From the listing that follows, reproduce only the lines from the one holding "Isoleucine in place of Arg31, with" through the one holding "Glutamate in place of Met49, laid", both included, with no pictures.

_LISTED ENTRIES_:

____________

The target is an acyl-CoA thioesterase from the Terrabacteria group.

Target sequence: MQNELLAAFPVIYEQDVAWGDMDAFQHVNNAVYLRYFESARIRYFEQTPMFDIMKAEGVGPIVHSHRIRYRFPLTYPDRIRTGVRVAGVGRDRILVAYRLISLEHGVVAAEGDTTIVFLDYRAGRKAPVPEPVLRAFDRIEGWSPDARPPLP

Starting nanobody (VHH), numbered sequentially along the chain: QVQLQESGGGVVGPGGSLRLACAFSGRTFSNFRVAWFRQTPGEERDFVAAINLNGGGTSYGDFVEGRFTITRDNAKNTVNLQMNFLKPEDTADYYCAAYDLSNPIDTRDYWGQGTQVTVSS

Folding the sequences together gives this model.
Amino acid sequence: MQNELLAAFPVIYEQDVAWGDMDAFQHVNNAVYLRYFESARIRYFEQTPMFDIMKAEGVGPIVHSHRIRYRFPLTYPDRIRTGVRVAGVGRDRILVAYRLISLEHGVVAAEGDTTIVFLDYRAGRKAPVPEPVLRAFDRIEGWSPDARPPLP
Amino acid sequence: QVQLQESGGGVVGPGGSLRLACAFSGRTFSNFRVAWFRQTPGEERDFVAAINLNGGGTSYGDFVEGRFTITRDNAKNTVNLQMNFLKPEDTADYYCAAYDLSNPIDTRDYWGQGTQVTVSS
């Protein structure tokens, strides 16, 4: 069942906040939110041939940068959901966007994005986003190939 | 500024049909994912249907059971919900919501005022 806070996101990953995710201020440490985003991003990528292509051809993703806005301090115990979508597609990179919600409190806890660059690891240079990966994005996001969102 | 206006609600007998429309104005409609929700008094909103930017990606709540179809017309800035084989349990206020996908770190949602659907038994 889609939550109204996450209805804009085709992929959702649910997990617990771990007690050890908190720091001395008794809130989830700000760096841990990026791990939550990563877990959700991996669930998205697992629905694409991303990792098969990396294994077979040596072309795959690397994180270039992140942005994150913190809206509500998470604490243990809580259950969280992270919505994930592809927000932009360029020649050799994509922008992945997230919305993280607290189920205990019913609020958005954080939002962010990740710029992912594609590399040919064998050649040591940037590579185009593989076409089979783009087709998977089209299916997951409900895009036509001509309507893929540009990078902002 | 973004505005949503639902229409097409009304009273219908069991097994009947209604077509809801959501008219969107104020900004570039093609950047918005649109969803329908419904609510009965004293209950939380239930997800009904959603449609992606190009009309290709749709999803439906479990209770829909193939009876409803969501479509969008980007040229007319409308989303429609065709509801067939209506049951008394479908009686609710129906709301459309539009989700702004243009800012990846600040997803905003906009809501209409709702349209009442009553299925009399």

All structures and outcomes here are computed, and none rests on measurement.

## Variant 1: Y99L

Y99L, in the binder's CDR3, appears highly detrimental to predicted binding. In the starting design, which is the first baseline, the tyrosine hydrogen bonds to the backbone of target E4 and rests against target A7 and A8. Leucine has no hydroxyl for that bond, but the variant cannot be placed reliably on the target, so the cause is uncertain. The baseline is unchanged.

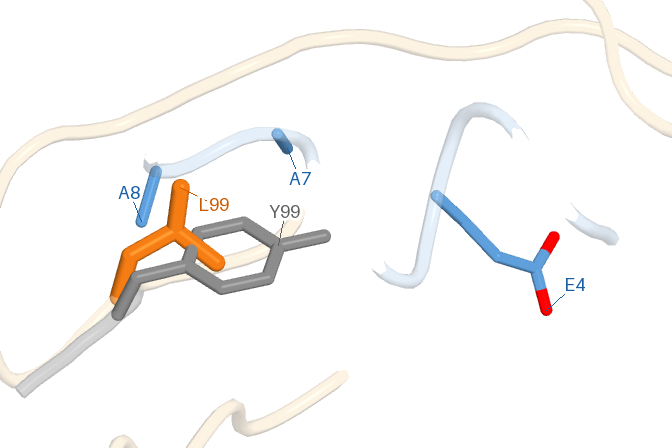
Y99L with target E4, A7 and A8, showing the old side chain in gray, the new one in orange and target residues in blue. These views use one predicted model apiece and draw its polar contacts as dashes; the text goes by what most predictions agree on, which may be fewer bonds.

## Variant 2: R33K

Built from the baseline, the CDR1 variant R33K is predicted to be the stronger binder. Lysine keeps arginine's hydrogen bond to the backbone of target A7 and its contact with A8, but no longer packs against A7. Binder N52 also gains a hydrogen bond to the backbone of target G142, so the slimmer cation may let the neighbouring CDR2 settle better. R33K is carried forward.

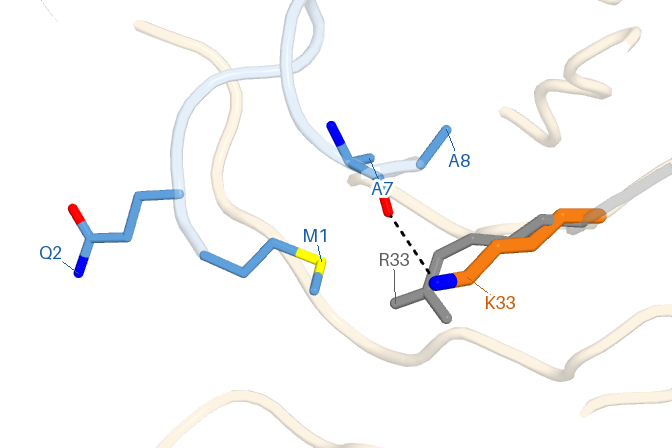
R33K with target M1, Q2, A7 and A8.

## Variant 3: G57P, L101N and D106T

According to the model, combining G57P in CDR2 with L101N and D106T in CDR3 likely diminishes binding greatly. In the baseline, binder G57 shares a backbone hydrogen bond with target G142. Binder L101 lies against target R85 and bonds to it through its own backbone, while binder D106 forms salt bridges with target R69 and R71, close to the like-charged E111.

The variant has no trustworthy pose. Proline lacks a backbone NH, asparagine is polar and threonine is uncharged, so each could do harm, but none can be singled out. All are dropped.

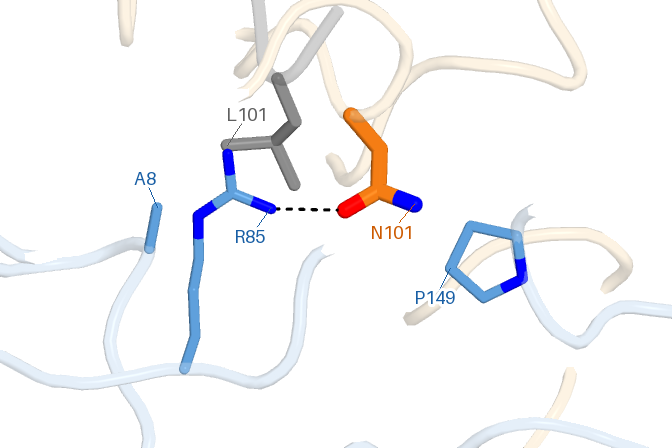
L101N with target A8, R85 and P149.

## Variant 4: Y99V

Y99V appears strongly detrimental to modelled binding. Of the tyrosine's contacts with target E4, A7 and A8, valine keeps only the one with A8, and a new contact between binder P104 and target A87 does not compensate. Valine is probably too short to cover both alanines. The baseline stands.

____________

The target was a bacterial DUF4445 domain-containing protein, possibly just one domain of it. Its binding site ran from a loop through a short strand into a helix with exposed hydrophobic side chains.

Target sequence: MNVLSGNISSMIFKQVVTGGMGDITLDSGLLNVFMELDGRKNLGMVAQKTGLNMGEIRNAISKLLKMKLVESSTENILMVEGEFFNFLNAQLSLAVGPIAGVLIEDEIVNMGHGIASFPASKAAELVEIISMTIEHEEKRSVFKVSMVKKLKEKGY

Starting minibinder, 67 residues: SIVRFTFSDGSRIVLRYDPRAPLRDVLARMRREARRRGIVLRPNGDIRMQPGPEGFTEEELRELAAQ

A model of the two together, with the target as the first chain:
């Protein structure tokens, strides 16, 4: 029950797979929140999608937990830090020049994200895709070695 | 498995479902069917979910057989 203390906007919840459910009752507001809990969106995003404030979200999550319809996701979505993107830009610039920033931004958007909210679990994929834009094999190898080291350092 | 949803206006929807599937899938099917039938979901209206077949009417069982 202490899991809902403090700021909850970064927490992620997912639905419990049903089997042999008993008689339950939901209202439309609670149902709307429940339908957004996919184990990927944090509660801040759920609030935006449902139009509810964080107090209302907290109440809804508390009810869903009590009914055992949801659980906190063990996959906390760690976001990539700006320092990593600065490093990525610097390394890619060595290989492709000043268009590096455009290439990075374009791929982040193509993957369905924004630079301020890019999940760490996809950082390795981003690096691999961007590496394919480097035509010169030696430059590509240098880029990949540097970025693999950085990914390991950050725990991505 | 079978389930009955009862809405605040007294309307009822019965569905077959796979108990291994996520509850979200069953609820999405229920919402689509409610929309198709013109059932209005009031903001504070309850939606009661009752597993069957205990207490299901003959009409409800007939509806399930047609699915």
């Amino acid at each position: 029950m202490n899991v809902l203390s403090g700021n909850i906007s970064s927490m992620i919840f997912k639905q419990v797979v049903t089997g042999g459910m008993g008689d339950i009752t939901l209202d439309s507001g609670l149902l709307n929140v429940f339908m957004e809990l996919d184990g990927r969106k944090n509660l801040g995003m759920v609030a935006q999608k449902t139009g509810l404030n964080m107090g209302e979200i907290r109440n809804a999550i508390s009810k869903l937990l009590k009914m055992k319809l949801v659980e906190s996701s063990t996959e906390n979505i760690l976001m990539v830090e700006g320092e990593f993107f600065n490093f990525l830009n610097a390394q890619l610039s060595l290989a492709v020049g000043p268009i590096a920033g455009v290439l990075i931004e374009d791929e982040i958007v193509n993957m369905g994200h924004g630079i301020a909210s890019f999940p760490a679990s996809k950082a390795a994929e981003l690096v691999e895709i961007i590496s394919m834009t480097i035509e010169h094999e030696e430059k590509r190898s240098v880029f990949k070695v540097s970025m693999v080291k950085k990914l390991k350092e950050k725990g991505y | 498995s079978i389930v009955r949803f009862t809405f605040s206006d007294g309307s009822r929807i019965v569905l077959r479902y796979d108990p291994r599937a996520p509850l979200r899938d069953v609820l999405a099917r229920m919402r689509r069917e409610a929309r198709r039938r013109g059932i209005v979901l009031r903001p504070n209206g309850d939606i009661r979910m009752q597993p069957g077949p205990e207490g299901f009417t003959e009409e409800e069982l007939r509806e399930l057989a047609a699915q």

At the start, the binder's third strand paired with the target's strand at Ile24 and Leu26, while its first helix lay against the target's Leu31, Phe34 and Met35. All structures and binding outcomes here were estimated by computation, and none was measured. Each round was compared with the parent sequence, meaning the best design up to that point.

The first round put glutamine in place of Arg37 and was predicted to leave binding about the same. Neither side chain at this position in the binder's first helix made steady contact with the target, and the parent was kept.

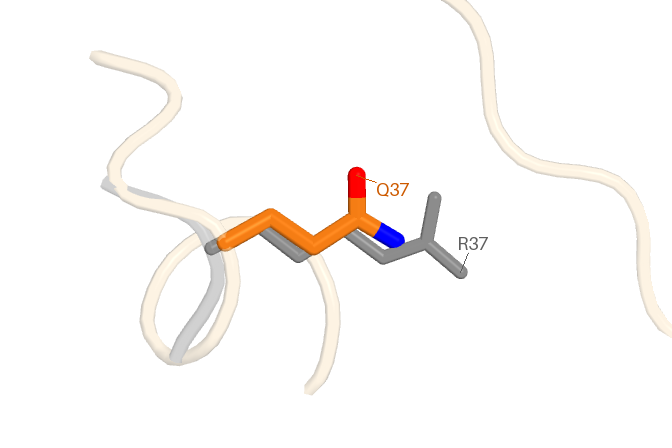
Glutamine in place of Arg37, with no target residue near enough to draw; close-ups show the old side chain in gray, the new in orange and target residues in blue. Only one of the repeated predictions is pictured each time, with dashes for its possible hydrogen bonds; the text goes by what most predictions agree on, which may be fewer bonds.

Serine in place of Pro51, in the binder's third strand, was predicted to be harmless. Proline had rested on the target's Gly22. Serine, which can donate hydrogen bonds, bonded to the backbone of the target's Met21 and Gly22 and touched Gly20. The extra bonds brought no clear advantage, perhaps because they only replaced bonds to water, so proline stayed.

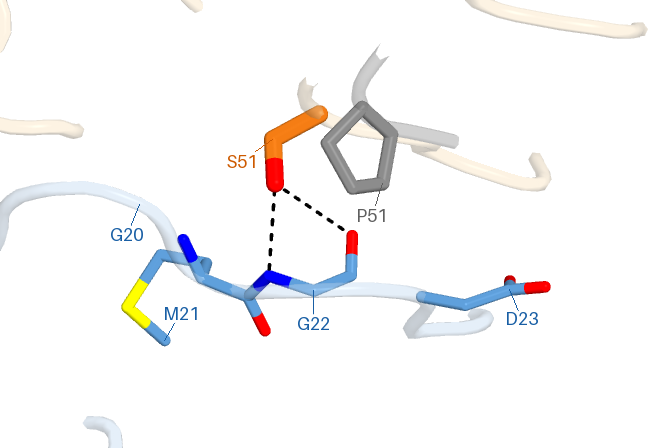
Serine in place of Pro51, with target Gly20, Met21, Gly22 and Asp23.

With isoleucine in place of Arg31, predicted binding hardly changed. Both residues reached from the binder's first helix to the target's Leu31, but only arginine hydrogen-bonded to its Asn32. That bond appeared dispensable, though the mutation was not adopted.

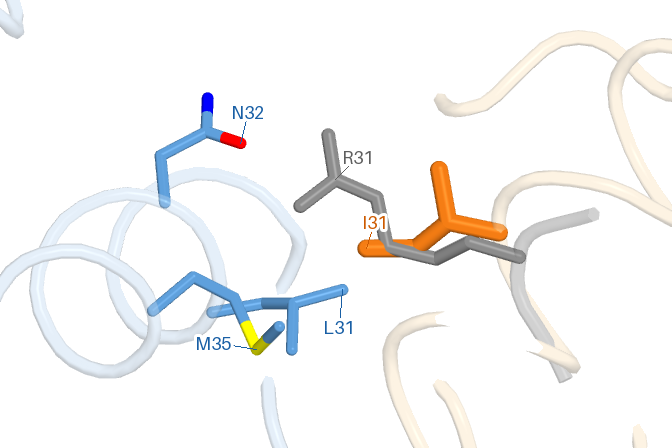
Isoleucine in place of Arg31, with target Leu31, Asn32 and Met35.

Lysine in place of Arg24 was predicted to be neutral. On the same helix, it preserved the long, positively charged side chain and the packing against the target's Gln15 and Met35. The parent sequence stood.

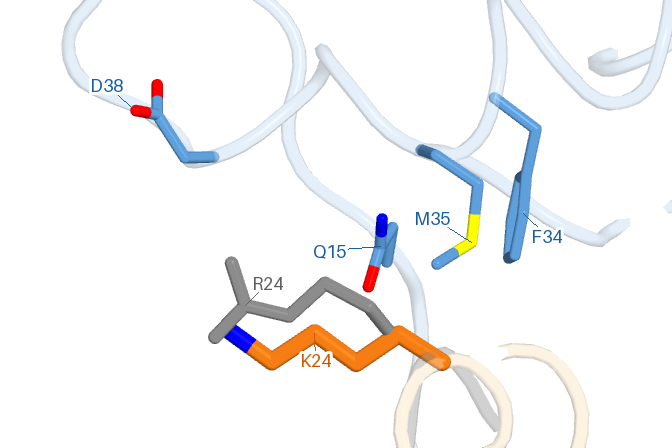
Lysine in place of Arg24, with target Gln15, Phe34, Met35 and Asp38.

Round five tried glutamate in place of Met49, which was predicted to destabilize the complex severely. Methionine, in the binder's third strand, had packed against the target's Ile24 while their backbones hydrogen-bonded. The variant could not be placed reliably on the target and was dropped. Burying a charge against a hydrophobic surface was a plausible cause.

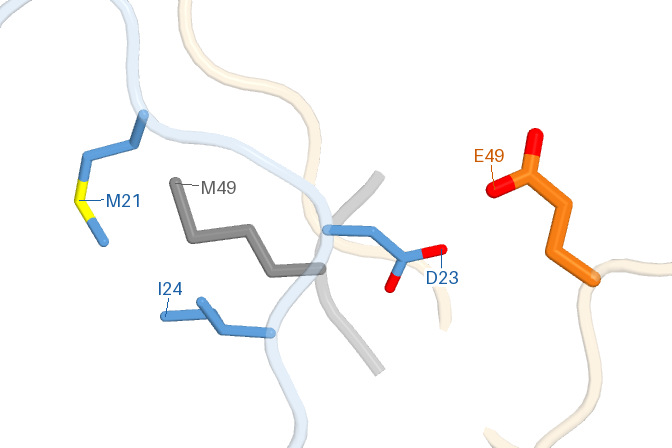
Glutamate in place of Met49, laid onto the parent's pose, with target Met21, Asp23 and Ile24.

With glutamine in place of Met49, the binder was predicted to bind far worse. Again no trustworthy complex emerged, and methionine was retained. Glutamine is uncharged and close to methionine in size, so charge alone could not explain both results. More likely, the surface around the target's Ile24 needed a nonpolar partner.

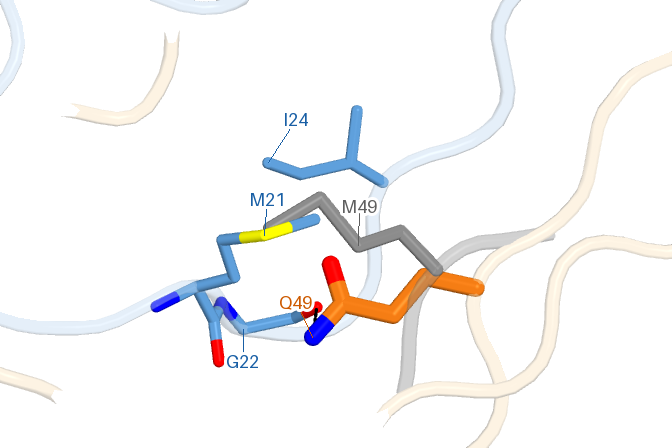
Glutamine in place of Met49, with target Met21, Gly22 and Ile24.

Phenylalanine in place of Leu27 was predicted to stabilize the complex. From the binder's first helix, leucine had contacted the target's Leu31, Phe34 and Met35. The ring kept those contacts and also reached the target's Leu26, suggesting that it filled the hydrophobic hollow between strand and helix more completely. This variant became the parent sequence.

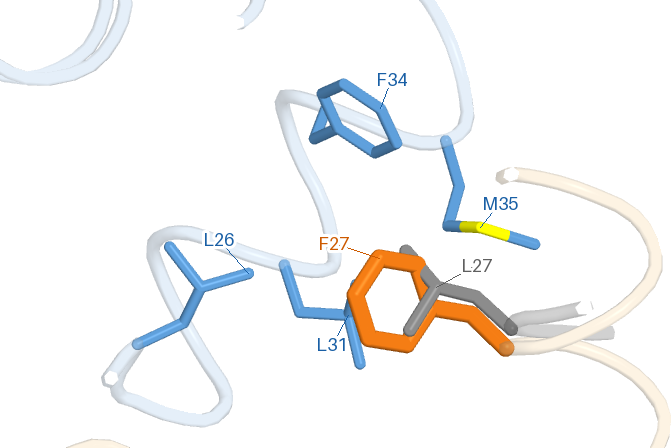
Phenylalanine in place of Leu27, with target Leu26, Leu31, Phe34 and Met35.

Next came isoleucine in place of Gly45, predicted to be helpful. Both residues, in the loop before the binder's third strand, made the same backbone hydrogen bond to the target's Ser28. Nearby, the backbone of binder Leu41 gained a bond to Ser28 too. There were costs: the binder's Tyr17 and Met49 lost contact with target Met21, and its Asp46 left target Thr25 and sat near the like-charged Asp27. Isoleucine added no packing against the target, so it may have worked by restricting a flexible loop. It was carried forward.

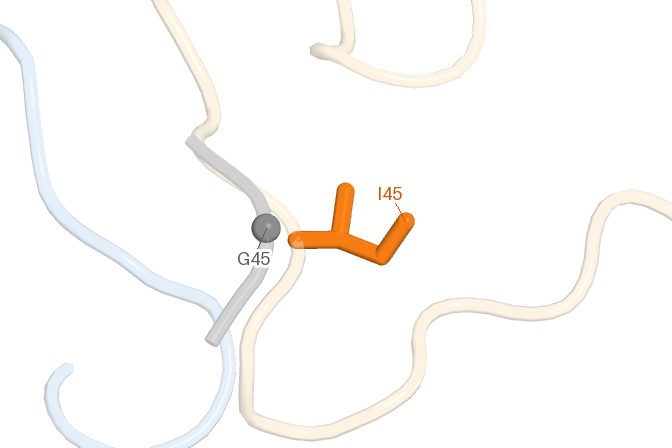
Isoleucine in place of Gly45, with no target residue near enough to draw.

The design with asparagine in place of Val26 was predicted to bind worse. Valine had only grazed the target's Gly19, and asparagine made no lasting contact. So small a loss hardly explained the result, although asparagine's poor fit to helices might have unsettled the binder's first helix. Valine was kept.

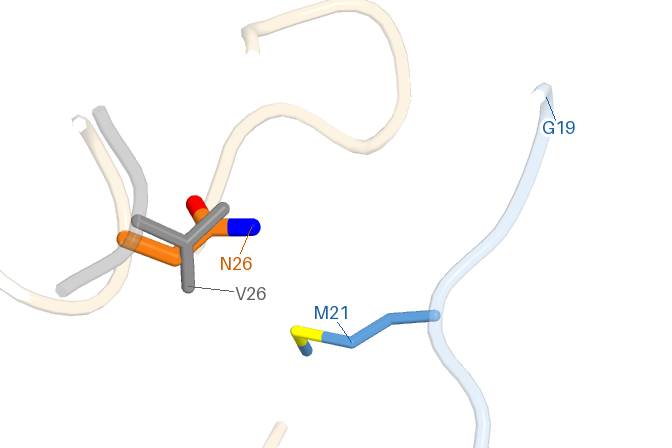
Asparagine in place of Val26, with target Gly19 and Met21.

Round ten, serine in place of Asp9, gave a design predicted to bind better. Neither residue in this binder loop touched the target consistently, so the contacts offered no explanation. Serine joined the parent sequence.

____________

_YOUR SOLUTION_:
Isoleucine in place of Arg31, with target Leu31, Asn32 and Met35.

Lysine in place of Arg24 was predicted to be neutral. On the same helix, it preserved the long, positively charged side chain and the packing against the target's Gln15 and Met35. The parent sequence stood.

Lysine in place of Arg24, with target Gln15, Phe34, Met35 and Asp38.

Round five tried glutamate in place of Met49, which was predicted to destabilize the complex severely. Methionine, in the binder's third strand, had packed against the target's Ile24 while their backbones hydrogen-bonded. The variant could not be placed reliably on the target and was dropped. Burying a charge against a hydrophobic surface was a plausible cause.

Glutamate in place of Met49, laid onto the parent's pose, with target Met21, Asp23 and Ile24.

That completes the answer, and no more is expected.